用于行刑的玄冥台,建立在紫阳宗最深处禁地的万米高空上。

    传闻中,那台面上有先人刻下的上古绝灵阵和传送阵双重阵法。

    在那里被处刑的人首先会被废掉全身的修为,然后碾碎丹田和仙骨,变成普通人。

    最后,被打下天道遗弃之地的禁渊,被无数恐怖的魔物分食。

    自开宗以来,江煜是第二个被推到玄冥台上除以极刑的人。

    而第一个便是传闻中被心魔吞噬,差点灭世的那位元婴修士。

    行刑那天,整个玄冥台的四周乌泱泱地挤满了人。

    云竹也被她现在的小主人抱去观刑了。

    说实话,即便之前她是紫阳宗高高在上的尊者大人,但那传说中的玄冥台,她确实是不曾见过的。

    然而在此刻亲眼见识过后,她感觉,那不像是刑场,更像是古罗马的斗兽场

    还未开场,就充斥着一股死亡的血腥味。

    云竹被宴小七紧紧抱在怀里,坐在距离玄冥台数百米之外的高台之上。

    这时候,她已经见过宴凉了。

    虽然只是远远的一眼,云竹也认出来了。

    那个曾经跟在她后面叫姐姐的小孩子,现在已经完全长大了,据说还已经接任了阵符峰峰主的位置。

    云竹高兴激动之余,也开始察觉到到距离自己上一次的死亡,确实应该是过了很长一段时间了。

    三年,五年,十年……?

    只是最后,她还是完全不能确认那位姓林的青年口中所谓的“当年”,到底具体是指的多久。

    直到这时候,云竹都还不知道曾经的自己已经死去了百年。

    “诶,杀死尊者大人的凶手就是那个小哥哥吗?”

    宴小七悄悄地跟自己的小宠物咬着耳朵,她的语气听起来很是意外,像是从来都没有想过,在传闻中长着三头六臂、青面獠牙的罪人,竟然是一个看起来只比自己大一点点的少年。

    云竹并没有在听对方到底说了什么,她只是焦灼又急躁地踩着小姑娘的手臂,努力伸长了脖子向下面望去

    少年赤着脚走出来,四肢和脖颈都戴着厚重冰冷的玄铁锁。

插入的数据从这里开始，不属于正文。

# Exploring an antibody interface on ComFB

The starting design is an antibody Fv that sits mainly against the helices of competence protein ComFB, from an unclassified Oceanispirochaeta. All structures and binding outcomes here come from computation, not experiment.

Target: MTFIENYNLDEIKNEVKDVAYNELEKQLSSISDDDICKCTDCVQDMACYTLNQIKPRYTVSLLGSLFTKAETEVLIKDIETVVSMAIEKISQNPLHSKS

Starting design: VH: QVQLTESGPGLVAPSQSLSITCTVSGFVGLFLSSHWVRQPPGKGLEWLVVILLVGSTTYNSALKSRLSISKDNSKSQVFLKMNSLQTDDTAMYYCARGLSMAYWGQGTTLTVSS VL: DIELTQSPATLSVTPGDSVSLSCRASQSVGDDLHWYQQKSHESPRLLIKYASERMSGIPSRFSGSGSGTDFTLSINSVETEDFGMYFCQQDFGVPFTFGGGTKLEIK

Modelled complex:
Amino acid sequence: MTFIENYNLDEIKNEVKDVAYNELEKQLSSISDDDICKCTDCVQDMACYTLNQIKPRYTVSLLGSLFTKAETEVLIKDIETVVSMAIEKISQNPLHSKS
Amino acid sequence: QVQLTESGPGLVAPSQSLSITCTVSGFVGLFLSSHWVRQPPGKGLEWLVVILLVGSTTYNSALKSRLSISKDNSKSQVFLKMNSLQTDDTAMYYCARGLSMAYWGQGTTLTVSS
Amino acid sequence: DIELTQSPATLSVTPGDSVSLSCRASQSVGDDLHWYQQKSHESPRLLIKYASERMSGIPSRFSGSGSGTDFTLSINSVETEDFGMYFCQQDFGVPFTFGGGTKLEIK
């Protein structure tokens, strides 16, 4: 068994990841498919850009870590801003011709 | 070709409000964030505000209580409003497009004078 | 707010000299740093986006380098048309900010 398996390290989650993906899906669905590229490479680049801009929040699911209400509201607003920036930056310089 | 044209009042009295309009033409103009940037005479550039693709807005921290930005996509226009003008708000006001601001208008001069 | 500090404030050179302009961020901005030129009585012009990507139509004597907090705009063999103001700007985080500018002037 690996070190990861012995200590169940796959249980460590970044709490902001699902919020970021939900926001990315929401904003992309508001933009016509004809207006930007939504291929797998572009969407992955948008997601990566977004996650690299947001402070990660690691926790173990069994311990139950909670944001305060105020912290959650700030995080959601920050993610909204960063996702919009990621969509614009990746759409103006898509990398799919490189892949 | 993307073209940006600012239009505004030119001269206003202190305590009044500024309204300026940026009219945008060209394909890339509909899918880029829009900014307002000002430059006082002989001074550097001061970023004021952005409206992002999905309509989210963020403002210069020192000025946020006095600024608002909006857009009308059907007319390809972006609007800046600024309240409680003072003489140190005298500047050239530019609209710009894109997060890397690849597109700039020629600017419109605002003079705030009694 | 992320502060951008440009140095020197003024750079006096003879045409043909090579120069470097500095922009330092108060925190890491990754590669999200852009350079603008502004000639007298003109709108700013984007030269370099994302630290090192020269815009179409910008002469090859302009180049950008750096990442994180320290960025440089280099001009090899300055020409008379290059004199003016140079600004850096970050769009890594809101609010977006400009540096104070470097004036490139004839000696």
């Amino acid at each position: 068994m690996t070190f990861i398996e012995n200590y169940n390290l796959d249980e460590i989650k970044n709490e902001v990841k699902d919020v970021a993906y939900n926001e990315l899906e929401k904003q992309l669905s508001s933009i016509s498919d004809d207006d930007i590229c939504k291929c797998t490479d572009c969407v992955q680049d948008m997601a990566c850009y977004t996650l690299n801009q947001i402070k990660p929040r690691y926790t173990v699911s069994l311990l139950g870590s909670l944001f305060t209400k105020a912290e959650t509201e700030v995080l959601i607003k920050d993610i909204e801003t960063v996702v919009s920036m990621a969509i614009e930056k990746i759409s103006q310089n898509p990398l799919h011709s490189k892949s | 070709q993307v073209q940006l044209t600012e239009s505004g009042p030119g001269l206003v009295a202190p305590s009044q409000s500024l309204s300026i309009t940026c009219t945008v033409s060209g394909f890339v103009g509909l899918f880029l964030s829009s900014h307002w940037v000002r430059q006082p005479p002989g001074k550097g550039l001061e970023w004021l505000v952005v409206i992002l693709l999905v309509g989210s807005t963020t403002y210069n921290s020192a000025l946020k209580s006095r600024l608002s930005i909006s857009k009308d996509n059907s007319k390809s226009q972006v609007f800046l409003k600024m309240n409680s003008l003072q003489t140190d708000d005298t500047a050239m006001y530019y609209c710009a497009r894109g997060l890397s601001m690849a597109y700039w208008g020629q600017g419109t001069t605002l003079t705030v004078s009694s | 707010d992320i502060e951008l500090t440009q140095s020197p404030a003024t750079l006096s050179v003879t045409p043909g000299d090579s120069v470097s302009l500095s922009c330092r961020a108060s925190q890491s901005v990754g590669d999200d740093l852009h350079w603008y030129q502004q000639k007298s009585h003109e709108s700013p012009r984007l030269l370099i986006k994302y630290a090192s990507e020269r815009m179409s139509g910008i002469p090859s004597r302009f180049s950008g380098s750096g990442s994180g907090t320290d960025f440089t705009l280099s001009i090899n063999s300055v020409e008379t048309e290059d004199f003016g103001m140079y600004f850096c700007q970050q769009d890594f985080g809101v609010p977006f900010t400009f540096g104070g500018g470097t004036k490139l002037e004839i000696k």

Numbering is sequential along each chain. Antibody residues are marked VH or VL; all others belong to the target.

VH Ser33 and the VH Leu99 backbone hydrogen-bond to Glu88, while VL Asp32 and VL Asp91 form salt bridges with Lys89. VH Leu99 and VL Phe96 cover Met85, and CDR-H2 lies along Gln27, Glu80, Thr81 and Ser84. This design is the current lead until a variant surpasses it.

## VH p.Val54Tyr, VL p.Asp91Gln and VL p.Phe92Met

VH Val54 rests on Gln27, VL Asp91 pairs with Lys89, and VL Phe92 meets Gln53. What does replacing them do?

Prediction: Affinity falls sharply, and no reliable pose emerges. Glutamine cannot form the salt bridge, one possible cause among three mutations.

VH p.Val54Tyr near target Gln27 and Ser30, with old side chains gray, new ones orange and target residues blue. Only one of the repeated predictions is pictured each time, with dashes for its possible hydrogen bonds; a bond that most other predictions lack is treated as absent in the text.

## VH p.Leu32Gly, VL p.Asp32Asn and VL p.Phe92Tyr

每走出一步,那沉重的铁链都会碰撞出让人不快的声音。

    江煜只穿了一件单薄的长衫。

    大概是考虑到观刑时会有很多人来看,他们还算贴心地给了一件干净的外衫。

    ——但是也仅限于此了。

    那件衣服看起来很不合身,很大,很薄,轻飘飘的,很轻易地就勾勒出了他瘦得十分嶙峋的肩骨和脊背。

    或者,也有可能是少年太瘦了。

    漆黑的长发已经长到了脚踝,凌乱着,遮掩了眉眼,只露出一点尖尖的,苍白的下巴和抿紧的干涩唇线。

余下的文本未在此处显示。